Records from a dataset
----

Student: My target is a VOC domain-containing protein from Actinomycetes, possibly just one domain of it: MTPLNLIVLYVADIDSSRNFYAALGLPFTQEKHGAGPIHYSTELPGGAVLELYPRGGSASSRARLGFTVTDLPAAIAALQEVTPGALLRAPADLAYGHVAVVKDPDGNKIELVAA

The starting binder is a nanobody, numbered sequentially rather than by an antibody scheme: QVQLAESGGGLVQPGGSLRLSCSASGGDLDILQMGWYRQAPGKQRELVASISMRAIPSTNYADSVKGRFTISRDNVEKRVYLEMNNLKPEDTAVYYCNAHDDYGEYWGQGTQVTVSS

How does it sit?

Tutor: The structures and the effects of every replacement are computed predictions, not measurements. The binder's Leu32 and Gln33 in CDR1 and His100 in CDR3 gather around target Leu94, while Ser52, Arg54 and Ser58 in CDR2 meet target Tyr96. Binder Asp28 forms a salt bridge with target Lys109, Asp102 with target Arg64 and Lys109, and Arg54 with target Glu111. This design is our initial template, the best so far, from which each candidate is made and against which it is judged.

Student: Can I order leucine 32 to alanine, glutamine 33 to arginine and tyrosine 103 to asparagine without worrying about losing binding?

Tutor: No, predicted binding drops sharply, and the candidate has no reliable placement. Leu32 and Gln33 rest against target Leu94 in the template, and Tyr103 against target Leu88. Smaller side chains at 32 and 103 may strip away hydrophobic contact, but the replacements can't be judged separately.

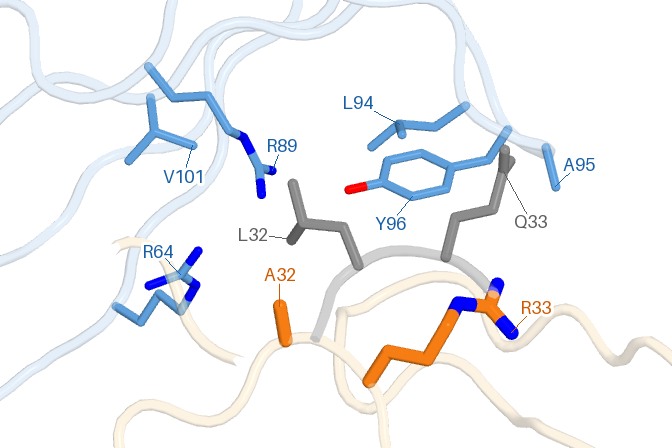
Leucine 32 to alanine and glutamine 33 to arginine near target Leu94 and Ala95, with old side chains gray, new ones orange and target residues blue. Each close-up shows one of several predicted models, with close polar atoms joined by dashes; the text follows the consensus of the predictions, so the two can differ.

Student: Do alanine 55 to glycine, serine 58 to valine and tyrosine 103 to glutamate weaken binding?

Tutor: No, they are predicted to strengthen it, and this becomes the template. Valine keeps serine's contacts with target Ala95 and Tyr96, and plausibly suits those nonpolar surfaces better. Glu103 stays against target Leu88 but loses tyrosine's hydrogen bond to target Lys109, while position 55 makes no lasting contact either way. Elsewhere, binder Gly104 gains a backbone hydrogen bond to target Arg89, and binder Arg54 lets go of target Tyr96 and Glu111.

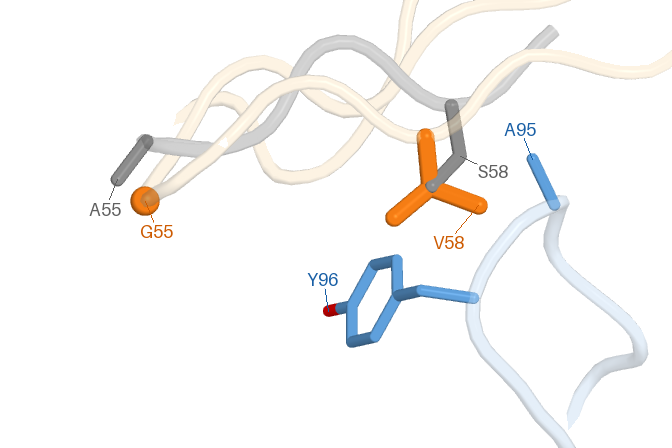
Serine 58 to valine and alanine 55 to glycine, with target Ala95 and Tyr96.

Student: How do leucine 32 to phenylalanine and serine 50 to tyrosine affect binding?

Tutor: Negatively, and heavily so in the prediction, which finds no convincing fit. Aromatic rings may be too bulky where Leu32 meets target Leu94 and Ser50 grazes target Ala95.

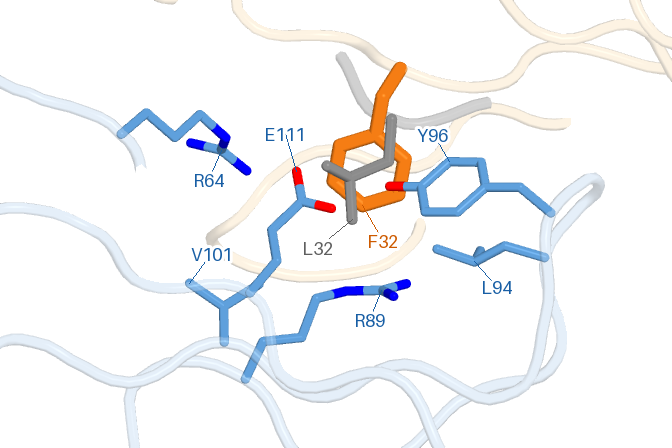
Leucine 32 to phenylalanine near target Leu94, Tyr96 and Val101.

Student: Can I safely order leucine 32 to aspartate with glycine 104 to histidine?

----

Omit every picture while printing the data word for word.

> **Result for this exercise**
Student: My target is a VOC domain-containing protein from Actinomycetes, possibly just one domain of it: MTPLNLIVLYVADIDSSRNFYAALGLPFTQEKHGAGPIHYSTELPGGAVLELYPRGGSASSRARLGFTVTDLPAAIAALQEVTPGALLRAPADLAYGHVAVVKDPDGNKIELVAA

The starting binder is a nanobody, numbered sequentially rather than by an antibody scheme: QVQLAESGGGLVQPGGSLRLSCSASGGDLDILQMGWYRQAPGKQRELVASISMRAIPSTNYADSVKGRFTISRDNVEKRVYLEMNNLKPEDTAVYYCNAHDDYGEYWGQGTQVTVSS

How does it sit?

Tutor: The structures and the effects of every replacement are computed predictions, not measurements. The binder's Leu32 and Gln33 in CDR1 and His100 in CDR3 gather around target Leu94, while Ser52, Arg54 and Ser58 in CDR2 meet target Tyr96. Binder Asp28 forms a salt bridge with target Lys109, Asp102 with target Arg64 and Lys109, and Arg54 with target Glu111. This design is our initial template, the best so far, from which each candidate is made and against which it is judged.

Student: Can I order leucine 32 to alanine, glutamine 33 to arginine and tyrosine 103 to asparagine without worrying about losing binding?

Tutor: No, predicted binding drops sharply, and the candidate has no reliable placement. Leu32 and Gln33 rest against target Leu94 in the template, and Tyr103 against target Leu88. Smaller side chains at 32 and 103 may strip away hydrophobic contact, but the replacements can't be judged separately.

Leucine 32 to alanine and glutamine 33 to arginine near target Leu94 and Ala95, with old side chains gray, new ones orange and target residues blue. Each close-up shows one of several predicted models, with close polar atoms joined by dashes; the text follows the consensus of the predictions, so the two can differ.

Student: Do alanine 55 to glycine, serine 58 to valine and tyrosine 103 to glutamate weaken binding?

Tutor: No, they are predicted to strengthen it, and this becomes the template. Valine keeps serine's contacts with target Ala95 and Tyr96, and plausibly suits those nonpolar surfaces better. Glu103 stays against target Leu88 but loses tyrosine's hydrogen bond to target Lys109, while position 55 makes no lasting contact either way. Elsewhere, binder Gly104 gains a backbone hydrogen bond to target Arg89, and binder Arg54 lets go of target Tyr96 and Glu111.

Serine 58 to valine and alanine 55 to glycine, with target Ala95 and Tyr96.

Student: How do leucine 32 to phenylalanine and serine 50 to tyrosine affect binding?

Tutor: Negatively, and heavily so in the prediction, which finds no convincing fit. Aromatic rings may be too bulky where Leu32 meets target Leu94 and Ser50 grazes target Ala95.

Leucine 32 to phenylalanine near target Leu94, Tyr96 and Val101.

Student: Can I safely order leucine 32 to aspartate with glycine 104 to histidine?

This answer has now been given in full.